Infact there are few media institutions both from (private, public) recorded exceptional result committed to their air time/column space above the minimum benchmark for program/editorial intervention in poverty alleviation. The main reason for such exceptional results is maintaining concerned program/editorial productions. But this media institution in turn trapped in the trade off financial feasibility problem to the extent of being unable in retaining their experienced media professionals regarding salary competition.
In the study year the advertisement and sponsorship expediency trend is at an infant stage. The main reasons are: Duplication of the same entertainment programs; assigning bulk of unpackaged music/event coverage; violating restrictions Ad on News; Too little Advertisement between programs (not within). The research farther investigates Public media exposure stand at 30% is below the minimum requirement compared to speed of radio area coverage which stands at 85%. The main determinants for low level of media exposure of the public are limited radio owners (44 % in urban, 31% in rural area) and the public listening, viewing, reading habit.
The research reached to such results by analyzing bulk of airtime/column space samples as shown in the table below.
Finally the research concluded and recommended valuable policy measures to strengthen best practice of the country media and to avert its constraints. Ethiopian Media News information delivery in poverty alleviation should keep its promising features. Even it can serve as best practice benchmark to other developing countries. But, it needs reinforcement in editorial policy of all media houses (Consistency).It needs implementation of the law that prohibits advertisement on news package for all media houses through detailed guidelines.
Standardization and Modernization of Editorial policy of Media Houses should be incorporate on program differentiation. The real competition is in the enhancement of delivering qualitative variety of program. Not following the replica of commercialization which forced homogeneity in the era of infantries.
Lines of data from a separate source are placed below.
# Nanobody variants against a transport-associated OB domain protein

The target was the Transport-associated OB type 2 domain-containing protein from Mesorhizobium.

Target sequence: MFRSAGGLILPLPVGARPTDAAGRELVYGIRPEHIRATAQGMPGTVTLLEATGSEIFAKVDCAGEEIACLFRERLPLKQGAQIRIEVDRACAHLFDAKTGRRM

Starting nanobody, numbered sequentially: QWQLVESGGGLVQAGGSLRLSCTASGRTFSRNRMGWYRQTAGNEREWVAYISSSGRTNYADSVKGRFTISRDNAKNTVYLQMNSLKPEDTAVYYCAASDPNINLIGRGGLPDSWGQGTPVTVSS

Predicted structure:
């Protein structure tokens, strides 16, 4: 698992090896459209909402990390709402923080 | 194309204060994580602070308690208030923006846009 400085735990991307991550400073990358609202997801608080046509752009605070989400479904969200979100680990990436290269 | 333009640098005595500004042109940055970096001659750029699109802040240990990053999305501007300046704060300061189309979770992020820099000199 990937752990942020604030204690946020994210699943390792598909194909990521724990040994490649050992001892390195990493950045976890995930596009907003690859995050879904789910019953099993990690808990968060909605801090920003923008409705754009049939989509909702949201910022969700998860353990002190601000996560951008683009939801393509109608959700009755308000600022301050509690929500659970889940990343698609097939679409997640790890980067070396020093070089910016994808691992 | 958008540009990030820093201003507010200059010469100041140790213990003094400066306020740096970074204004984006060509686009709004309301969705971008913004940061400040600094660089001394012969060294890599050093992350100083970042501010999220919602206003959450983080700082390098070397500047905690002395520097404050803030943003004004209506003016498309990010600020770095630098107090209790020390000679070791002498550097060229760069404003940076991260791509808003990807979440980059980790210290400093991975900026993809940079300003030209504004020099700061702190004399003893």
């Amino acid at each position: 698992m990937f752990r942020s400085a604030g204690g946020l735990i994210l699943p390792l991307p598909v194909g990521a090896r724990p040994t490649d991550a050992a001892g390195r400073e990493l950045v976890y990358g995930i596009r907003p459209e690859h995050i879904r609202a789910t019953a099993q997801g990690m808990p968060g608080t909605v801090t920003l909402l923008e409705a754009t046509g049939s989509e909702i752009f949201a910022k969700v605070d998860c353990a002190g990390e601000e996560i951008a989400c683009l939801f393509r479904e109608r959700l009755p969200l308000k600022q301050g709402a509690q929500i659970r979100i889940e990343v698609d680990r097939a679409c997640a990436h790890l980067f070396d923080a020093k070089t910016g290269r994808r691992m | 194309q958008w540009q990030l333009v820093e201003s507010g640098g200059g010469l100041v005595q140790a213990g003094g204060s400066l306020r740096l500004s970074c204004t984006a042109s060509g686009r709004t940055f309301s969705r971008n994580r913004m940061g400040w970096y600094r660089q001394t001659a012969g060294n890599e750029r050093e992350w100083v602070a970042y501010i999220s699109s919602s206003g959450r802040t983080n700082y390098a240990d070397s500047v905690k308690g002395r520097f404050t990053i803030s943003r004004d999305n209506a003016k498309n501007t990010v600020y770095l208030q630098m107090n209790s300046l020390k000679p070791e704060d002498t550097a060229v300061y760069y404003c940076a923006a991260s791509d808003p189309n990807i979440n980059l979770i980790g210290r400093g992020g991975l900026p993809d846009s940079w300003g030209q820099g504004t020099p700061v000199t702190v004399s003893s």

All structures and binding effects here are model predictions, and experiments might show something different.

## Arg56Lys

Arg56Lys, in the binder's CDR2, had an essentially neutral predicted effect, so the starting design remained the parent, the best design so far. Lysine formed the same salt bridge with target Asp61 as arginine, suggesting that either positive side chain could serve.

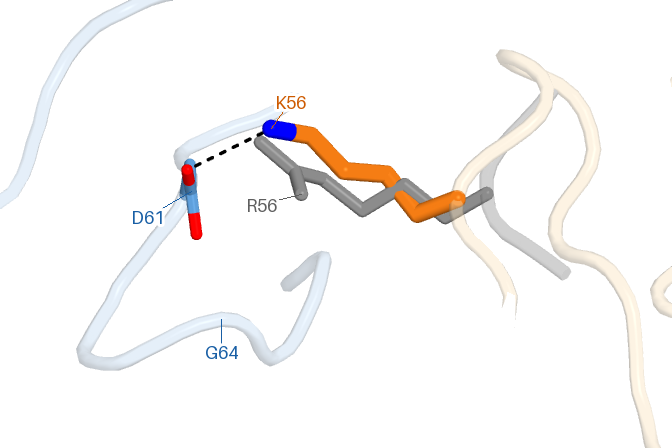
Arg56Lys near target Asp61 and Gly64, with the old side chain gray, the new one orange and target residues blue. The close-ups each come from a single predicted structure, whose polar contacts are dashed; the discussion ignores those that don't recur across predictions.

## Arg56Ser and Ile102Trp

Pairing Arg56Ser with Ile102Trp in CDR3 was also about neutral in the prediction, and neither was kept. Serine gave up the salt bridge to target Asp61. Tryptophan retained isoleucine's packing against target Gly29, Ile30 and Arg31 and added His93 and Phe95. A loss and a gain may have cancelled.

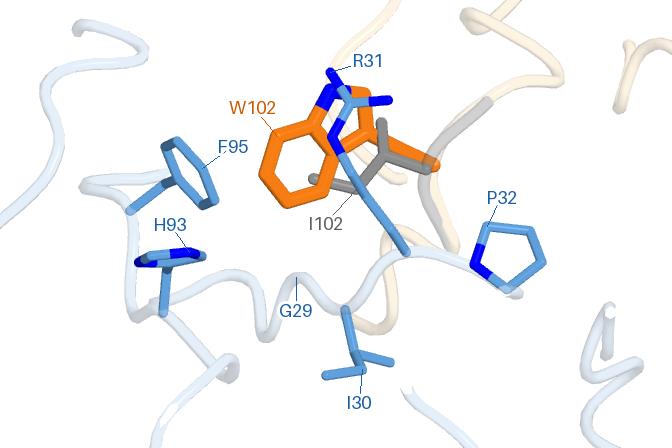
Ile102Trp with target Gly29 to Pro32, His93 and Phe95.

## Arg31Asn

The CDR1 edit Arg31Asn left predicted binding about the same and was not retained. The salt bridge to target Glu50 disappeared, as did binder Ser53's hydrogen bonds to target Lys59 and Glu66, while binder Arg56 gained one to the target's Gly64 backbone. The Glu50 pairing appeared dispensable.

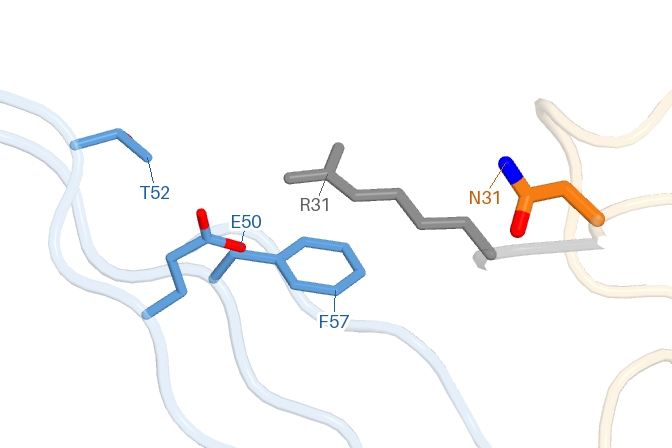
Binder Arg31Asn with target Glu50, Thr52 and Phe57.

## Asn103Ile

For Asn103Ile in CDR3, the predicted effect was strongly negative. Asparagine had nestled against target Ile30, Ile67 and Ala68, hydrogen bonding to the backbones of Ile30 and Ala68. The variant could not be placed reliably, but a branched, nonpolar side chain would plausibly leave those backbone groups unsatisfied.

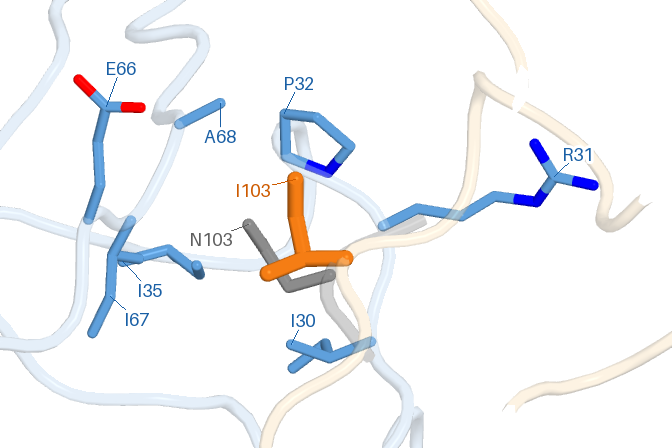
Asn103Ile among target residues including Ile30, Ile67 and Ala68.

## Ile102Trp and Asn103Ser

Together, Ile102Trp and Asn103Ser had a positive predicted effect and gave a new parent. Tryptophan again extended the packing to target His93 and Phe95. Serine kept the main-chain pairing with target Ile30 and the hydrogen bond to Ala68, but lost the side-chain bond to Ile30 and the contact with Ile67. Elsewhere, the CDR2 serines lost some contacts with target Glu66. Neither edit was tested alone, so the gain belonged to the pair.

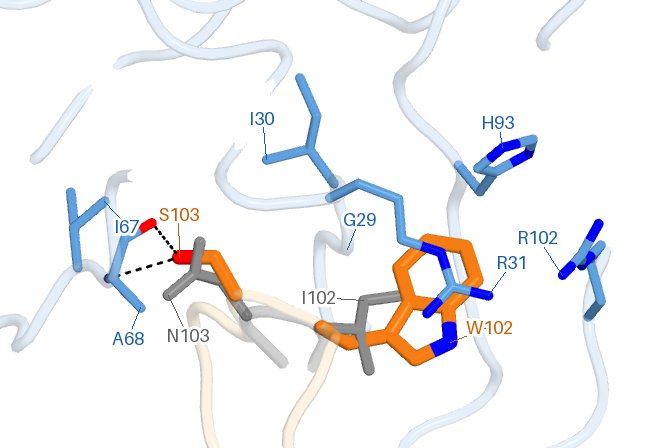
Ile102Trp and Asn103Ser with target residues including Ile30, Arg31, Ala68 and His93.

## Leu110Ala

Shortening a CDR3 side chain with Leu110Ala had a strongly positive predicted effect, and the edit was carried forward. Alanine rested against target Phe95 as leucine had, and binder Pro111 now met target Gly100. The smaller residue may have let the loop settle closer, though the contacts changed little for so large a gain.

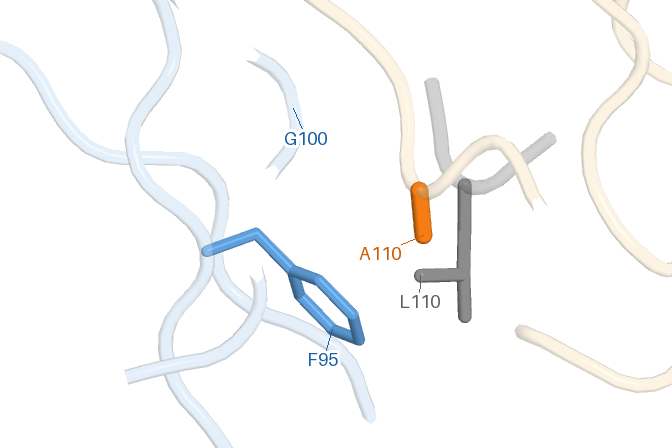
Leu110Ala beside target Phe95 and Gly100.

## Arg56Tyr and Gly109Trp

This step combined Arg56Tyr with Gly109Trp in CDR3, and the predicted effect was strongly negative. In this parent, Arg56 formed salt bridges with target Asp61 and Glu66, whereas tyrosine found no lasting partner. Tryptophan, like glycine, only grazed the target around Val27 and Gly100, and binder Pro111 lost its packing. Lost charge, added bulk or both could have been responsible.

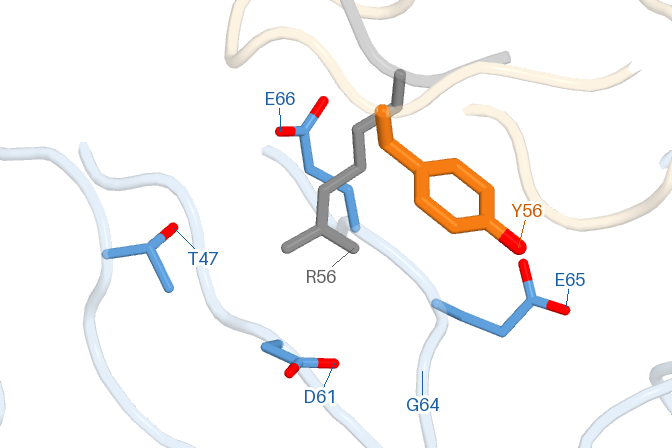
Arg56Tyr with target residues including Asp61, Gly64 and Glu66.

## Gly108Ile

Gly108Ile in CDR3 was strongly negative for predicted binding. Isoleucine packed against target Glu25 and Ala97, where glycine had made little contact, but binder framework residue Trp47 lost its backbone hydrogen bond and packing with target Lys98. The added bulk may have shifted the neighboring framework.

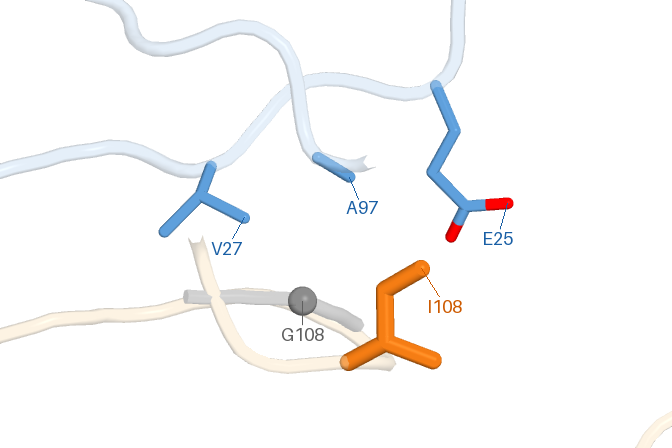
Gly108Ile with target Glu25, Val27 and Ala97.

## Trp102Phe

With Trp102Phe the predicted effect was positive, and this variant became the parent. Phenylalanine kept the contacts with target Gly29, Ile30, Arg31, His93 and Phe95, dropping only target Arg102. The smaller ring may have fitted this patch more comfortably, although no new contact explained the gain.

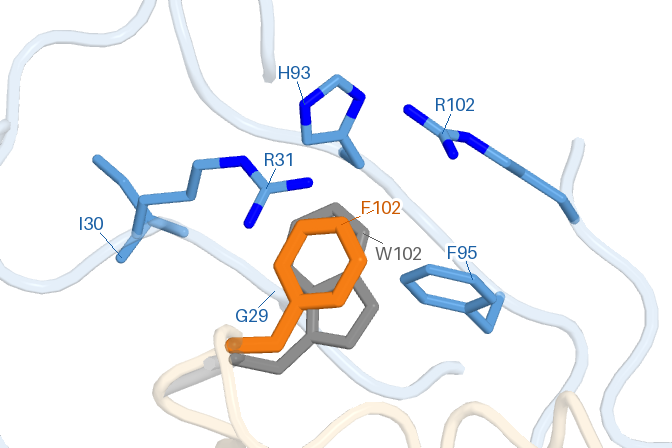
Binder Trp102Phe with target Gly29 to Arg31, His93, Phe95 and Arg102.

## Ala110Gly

In addition, National Promotion policy of circulation audit and program rating should be set up for Advertisement and Sponsorship expediency. National Promotion policy of radio set distributers to rural listeners clubs ought to be established. It is important for the improvement compatibility of media area coverage and its reach and to achieve public attitude change from word of mouth to institutional information interaction (creating media sensitive public).